Doherty has the answer – it’s to spread yourself across the floor, as ‘laying flat on your back is the best way to spread out the G forces evenly through your body’.

The worst thing to do is to continue standing up, as there’s a risk your organs will continue to travel downwards, even if your body stops.

That gets messy, Doherty says.

Putting your hand into the Large Hadron Collider’s beam

How do we know what happens to you if you put your hand into the beam of a particle accelerator?

Simple: because someone has already done it.

Soviet scientist Anatoli Bugorski was hit in the head by the beam of a particle accelerator in 1978, while checking that the beam was on.

‘Bugorski’s accelerator was 100 less times as powerful than the LHC, and it was also only a single pulse, while the LHC is a machine gun’, said Dr Doherty.

‘The beam paralyzed one side of Anatoli Bugorki’s face. As a result now many years later one side of his face is smooth and unwrinkled while the other side has aged by decades.

‘But since Bugorski nearly died from radiation poisoning, we think a hit from the LHC would be lethal’

If you fell through the centre of the Earth

It’s something children are fascinated by – what would happen if you fell right through the centre of the Earth?

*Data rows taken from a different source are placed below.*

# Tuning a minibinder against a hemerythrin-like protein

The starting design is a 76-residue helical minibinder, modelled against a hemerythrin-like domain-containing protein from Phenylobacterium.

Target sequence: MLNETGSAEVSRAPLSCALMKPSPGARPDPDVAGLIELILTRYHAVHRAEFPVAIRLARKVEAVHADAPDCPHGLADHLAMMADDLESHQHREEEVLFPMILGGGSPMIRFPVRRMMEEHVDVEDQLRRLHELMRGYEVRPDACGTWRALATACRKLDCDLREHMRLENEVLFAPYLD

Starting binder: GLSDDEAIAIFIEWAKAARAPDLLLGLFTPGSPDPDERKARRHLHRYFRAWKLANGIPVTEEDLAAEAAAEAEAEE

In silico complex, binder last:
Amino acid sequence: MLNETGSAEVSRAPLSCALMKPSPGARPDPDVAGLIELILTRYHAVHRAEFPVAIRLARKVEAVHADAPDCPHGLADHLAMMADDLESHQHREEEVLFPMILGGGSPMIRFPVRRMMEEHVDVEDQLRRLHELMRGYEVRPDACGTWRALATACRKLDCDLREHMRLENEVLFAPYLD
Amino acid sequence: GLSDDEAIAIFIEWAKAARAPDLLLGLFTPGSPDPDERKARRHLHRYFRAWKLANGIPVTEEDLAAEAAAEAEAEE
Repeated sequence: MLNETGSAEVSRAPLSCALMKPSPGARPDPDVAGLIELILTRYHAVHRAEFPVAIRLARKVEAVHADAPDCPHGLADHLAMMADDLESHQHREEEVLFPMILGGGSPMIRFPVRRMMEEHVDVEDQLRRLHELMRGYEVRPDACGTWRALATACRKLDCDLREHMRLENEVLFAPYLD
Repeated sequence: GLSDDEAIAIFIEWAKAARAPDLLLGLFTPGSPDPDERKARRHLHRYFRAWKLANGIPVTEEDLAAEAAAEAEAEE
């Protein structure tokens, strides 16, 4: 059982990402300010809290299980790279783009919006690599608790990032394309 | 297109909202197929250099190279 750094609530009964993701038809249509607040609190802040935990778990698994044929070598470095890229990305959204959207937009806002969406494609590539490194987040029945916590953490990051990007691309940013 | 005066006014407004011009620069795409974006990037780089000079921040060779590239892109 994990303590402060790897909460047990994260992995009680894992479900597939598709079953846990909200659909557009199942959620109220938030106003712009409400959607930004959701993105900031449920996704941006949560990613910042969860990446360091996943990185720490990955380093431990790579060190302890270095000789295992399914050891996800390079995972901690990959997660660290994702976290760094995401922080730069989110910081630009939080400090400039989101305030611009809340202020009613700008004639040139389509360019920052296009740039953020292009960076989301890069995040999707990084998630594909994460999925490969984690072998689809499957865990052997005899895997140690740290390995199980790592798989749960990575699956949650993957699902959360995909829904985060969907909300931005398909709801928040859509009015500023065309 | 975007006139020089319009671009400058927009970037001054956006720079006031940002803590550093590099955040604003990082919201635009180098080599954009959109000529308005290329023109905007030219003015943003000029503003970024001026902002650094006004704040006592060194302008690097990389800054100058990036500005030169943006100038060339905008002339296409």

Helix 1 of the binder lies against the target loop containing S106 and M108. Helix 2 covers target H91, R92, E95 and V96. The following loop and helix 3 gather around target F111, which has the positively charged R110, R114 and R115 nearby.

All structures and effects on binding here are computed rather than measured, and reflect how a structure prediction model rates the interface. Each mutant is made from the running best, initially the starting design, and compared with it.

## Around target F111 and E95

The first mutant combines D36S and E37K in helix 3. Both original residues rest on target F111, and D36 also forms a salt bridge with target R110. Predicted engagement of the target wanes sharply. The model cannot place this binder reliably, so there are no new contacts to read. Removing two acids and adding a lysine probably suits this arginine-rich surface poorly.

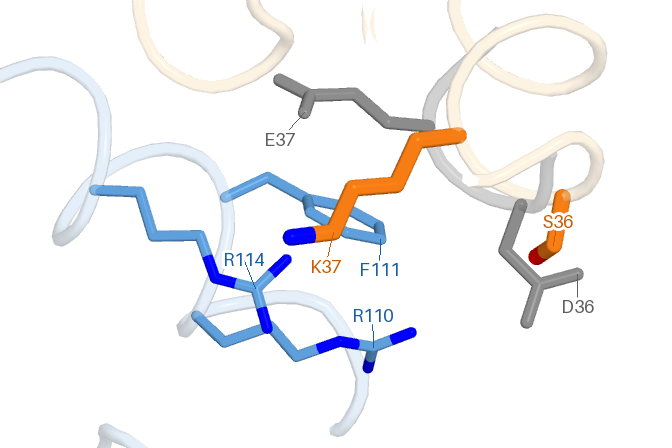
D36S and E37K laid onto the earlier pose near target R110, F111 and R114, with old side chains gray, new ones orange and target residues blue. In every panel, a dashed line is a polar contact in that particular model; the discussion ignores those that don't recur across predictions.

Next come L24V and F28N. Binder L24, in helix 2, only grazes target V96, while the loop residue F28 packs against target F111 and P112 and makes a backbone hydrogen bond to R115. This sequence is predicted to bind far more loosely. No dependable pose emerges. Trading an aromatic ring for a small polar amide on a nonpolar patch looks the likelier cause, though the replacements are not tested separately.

Sadly, the result would be a little more gruesome than it is in children’s books.

Doherty says, ‘The pressure and density of the air starts out doubling every 15,000 feet of depth (3 miles) so after 10 doublings at 15,000 feet and 30 miles the air is as dense as water and you sink no further.’

‘The centre of the earth is hotter than the surface of the sun, so you’d cook. You are going to need a refrigerated impossibly well insulated suit.’